Dataset items
━━━━
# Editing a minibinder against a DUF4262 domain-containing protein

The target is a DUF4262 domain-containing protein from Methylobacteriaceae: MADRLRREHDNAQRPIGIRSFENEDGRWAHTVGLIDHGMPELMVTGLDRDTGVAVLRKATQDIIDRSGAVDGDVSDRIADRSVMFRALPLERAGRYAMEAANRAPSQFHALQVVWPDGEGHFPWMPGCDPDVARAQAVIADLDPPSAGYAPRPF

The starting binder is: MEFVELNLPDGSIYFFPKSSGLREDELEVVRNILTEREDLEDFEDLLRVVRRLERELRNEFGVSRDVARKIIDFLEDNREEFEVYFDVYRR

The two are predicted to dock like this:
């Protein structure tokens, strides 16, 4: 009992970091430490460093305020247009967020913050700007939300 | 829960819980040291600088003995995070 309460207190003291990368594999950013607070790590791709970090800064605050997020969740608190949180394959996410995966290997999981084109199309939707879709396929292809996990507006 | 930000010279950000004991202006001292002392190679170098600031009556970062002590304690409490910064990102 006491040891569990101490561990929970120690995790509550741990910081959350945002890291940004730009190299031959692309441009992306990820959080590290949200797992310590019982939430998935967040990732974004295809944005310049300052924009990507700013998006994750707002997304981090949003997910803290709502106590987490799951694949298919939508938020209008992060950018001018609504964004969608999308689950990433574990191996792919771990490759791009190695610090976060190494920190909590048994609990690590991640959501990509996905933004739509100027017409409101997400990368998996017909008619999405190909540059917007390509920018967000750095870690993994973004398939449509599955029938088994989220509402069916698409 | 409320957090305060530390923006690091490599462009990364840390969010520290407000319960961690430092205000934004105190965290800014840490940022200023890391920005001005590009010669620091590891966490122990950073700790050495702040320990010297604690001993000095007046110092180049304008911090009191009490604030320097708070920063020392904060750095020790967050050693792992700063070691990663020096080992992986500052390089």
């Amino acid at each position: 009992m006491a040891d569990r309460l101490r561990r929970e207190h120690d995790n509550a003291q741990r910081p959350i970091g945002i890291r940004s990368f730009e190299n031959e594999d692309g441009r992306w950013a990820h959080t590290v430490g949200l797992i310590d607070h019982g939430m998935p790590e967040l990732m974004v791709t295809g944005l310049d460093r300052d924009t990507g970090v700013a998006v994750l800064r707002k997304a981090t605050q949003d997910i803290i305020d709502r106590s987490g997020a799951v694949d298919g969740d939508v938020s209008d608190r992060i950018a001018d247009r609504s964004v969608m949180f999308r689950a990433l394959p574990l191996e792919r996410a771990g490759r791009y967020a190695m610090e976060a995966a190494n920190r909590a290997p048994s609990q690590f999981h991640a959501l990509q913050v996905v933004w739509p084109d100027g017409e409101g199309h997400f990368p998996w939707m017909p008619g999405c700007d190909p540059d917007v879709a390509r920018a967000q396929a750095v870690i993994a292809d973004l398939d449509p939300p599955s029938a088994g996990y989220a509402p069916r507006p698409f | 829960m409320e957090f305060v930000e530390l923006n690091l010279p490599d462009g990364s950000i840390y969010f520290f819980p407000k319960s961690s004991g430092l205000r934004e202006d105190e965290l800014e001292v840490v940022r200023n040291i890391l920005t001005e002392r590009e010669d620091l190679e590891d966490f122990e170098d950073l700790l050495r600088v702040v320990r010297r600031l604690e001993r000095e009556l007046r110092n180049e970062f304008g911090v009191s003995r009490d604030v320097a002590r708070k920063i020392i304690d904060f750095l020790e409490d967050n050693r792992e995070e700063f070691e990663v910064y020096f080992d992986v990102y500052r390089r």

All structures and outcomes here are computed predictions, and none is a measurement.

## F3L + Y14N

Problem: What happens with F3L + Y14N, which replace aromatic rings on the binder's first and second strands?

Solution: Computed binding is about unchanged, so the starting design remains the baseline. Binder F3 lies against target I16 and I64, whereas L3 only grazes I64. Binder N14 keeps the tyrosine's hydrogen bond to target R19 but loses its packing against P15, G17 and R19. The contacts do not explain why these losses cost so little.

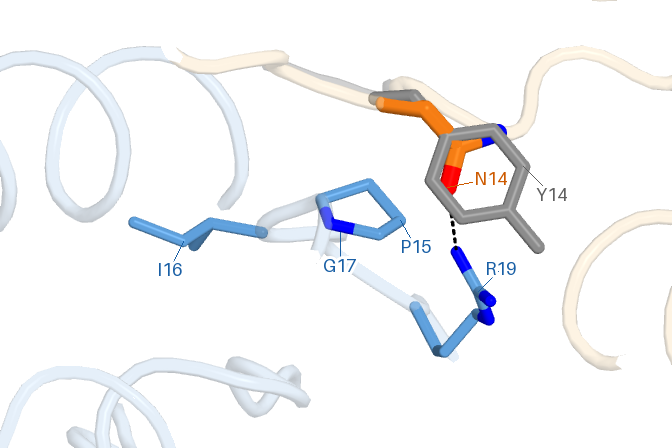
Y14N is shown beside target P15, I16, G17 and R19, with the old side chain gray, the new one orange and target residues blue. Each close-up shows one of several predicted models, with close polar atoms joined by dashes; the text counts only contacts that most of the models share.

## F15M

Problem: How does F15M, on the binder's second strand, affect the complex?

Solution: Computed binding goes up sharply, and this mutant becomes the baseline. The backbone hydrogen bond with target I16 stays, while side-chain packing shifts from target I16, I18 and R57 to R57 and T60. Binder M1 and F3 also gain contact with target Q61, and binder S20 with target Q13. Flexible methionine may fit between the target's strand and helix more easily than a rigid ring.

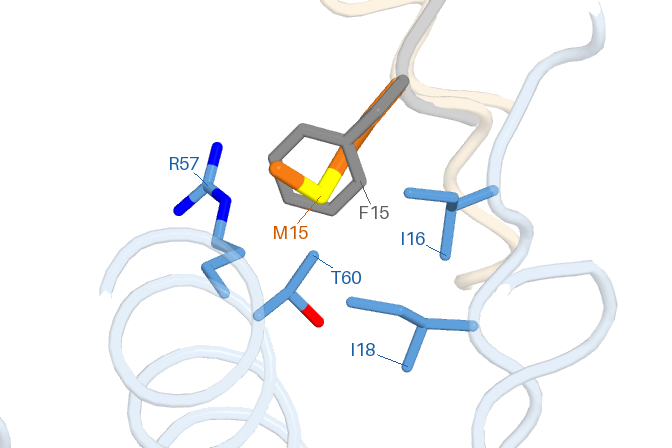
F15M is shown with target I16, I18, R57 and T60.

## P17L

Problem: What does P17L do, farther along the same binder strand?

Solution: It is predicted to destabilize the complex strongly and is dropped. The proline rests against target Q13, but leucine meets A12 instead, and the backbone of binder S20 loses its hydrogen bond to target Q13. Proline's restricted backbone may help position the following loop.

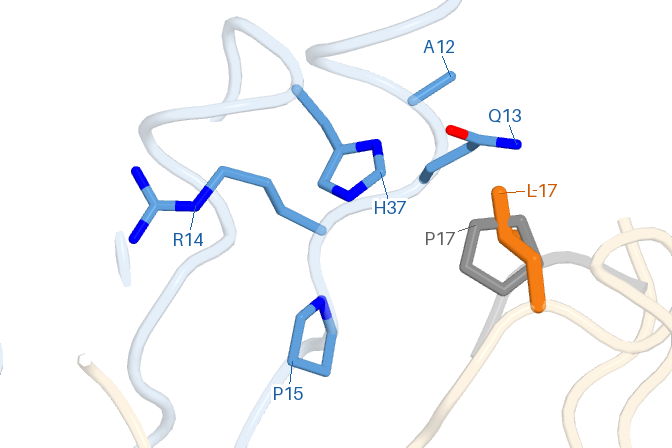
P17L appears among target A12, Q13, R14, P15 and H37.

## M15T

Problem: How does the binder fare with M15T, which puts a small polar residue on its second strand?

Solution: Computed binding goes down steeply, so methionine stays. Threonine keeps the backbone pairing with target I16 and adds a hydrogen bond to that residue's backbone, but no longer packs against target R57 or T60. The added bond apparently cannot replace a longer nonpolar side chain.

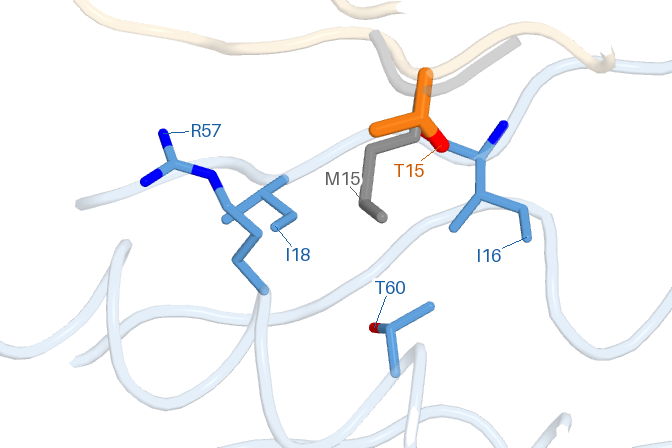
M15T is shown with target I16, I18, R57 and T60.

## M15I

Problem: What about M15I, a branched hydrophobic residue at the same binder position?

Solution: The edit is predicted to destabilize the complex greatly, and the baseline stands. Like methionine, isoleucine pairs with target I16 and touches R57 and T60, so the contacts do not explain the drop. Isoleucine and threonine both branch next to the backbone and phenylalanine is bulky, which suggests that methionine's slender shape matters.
━━━━
◆ **PROBLEM DETAILS**:
A word-for-word retyping of every record is required, without the pictures.

◆ **ANSWER SECTION**:
# Editing a minibinder against a DUF4262 domain-containing protein

The target is a DUF4262 domain-containing protein from Methylobacteriaceae: MADRLRREHDNAQRPIGIRSFENEDGRWAHTVGLIDHGMPELMVTGLDRDTGVAVLRKATQDIIDRSGAVDGDVSDRIADRSVMFRALPLERAGRYAMEAANRAPSQFHALQVVWPDGEGHFPWMPGCDPDVARAQAVIADLDPPSAGYAPRPF

The starting binder is: MEFVELNLPDGSIYFFPKSSGLREDELEVVRNILTEREDLEDFEDLLRVVRRLERELRNEFGVSRDVARKIIDFLEDNREEFEVYFDVYRR

The two are predicted to dock like this:
């Protein structure tokens, strides 16, 4: 009992970091430490460093305020247009967020913050700007939300 | 829960819980040291600088003995995070 309460207190003291990368594999950013607070790590791709970090800064605050997020969740608190949180394959996410995966290997999981084109199309939707879709396929292809996990507006 | 930000010279950000004991202006001292002392190679170098600031009556970062002590304690409490910064990102 006491040891569990101490561990929970120690995790509550741990910081959350945002890291940004730009190299031959692309441009992306990820959080590290949200797992310590019982939430998935967040990732974004295809944005310049300052924009990507700013998006994750707002997304981090949003997910803290709502106590987490799951694949298919939508938020209008992060950018001018609504964004969608999308689950990433574990191996792919771990490759791009190695610090976060190494920190909590048994609990690590991640959501990509996905933004739509100027017409409101997400990368998996017909008619999405190909540059917007390509920018967000750095870690993994973004398939449509599955029938088994989220509402069916698409 | 409320957090305060530390923006690091490599462009990364840390969010520290407000319960961690430092205000934004105190965290800014840490940022200023890391920005001005590009010669620091590891966490122990950073700790050495702040320990010297604690001993000095007046110092180049304008911090009191009490604030320097708070920063020392904060750095020790967050050693792992700063070691990663020096080992992986500052390089």
């Amino acid at each position: 009992m006491a040891d569990r309460l101490r561990r929970e207190h120690d995790n509550a003291q741990r910081p959350i970091g945002i890291r940004s990368f730009e190299n031959e594999d692309g441009r992306w950013a990820h959080t590290v430490g949200l797992i310590d607070h019982g939430m998935p790590e967040l990732m974004v791709t295809g944005l310049d460093r300052d924009t990507g970090v700013a998006v994750l800064r707002k997304a981090t605050q949003d997910i803290i305020d709502r106590s987490g997020a799951v694949d298919g969740d939508v938020s209008d608190r992060i950018a001018d247009r609504s964004v969608m949180f999308r689950a990433l394959p574990l191996e792919r996410a771990g490759r791009y967020a190695m610090e976060a995966a190494n920190r909590a290997p048994s609990q690590f999981h991640a959501l990509q913050v996905v933004w739509p084109d100027g017409e409101g199309h997400f990368p998996w939707m017909p008619g999405c700007d190909p540059d917007v879709a390509r920018a967000q396929a750095v870690i993994a292809d973004l398939d449509p939300p599955s029938a088994g996990y989220a509402p069916r507006p698409f | 829960m409320e957090f305060v930000e530390l923006n690091l010279p490599d462009g990364s950000i840390y969010f520290f819980p407000k319960s961690s004991g430092l205000r934004e202006d105190e965290l800014e001292v840490v940022r200023n040291i890391l920005t001005e002392r590009e010669d620091l190679e590891d966490f122990e170098d950073l700790l050495r600088v702040v320990r010297r600031l604690e001993r000095e009556l007046r110092n180049e970062f304008g911090v009191s003995r009490d604030v320097a002590r708070k920063i020392i304690d904060f750095l020790e409490d967050n050693r792992e995070e700063f070691e990663v910064y020096f080992d992986v990102y500052r390089r």

All structures and outcomes here are computed predictions, and none is a measurement.

## F3L + Y14N

Problem: What happens with F3L + Y14N, which replace aromatic rings on the binder's first and second strands?

Solution: Computed binding is about unchanged, so the starting design remains the baseline. Binder F3 lies against target I16 and I64, whereas L3 only grazes I64. Binder N14 keeps the tyrosine's hydrogen bond to target R19 but loses its packing against P15, G17 and R19. The contacts do not explain why these losses cost so little.

Y14N is shown beside target P15, I16, G17 and R19, with the old side chain gray, the new one orange and target residues blue. Each close-up shows one of several predicted models, with close polar atoms joined by dashes; the text counts only contacts that most of the models share.

## F15M

Problem: How does F15M, on the binder's second strand, affect the complex?

Solution: Computed binding goes up sharply, and this mutant becomes the baseline. The backbone hydrogen bond with target I16 stays, while side-chain packing shifts from target I16, I18 and R57 to R57 and T60. Binder M1 and F3 also gain contact with target Q61, and binder S20 with target Q13. Flexible methionine may fit between the target's strand and helix more easily than a rigid ring.

F15M is shown with target I16, I18, R57 and T60.

## P17L

Problem: What does P17L do, farther along the same binder strand?

Solution: It is predicted to destabilize the complex strongly and is dropped. The proline rests against target Q13, but leucine meets A12 instead, and the backbone of binder S20 loses its hydrogen bond to target Q13. Proline's restricted backbone may help position the following loop.

P17L appears among target A12, Q13, R14, P15 and H37.

## M15T

Problem: How does the binder fare with M15T, which puts a small polar residue on its second strand?

Solution: Computed binding goes down steeply, so methionine stays. Threonine keeps the backbone pairing with target I16 and adds a hydrogen bond to that residue's backbone, but no longer packs against target R57 or T60. The added bond apparently cannot replace a longer nonpolar side chain.

M15T is shown with target I16, I18, R57 and T60.

## M15I

Problem: What about M15I, a branched hydrophobic residue at the same binder position?

Solution: The edit is predicted to destabilize the complex greatly, and the baseline stands. Like methionine, isoleucine pairs with target I16 and touches R57 and T60, so the contacts do not explain the drop. Isoleucine and threonine both branch next to the backbone and phenylalanine is bulky, which suggests that methionine's slender shape matters.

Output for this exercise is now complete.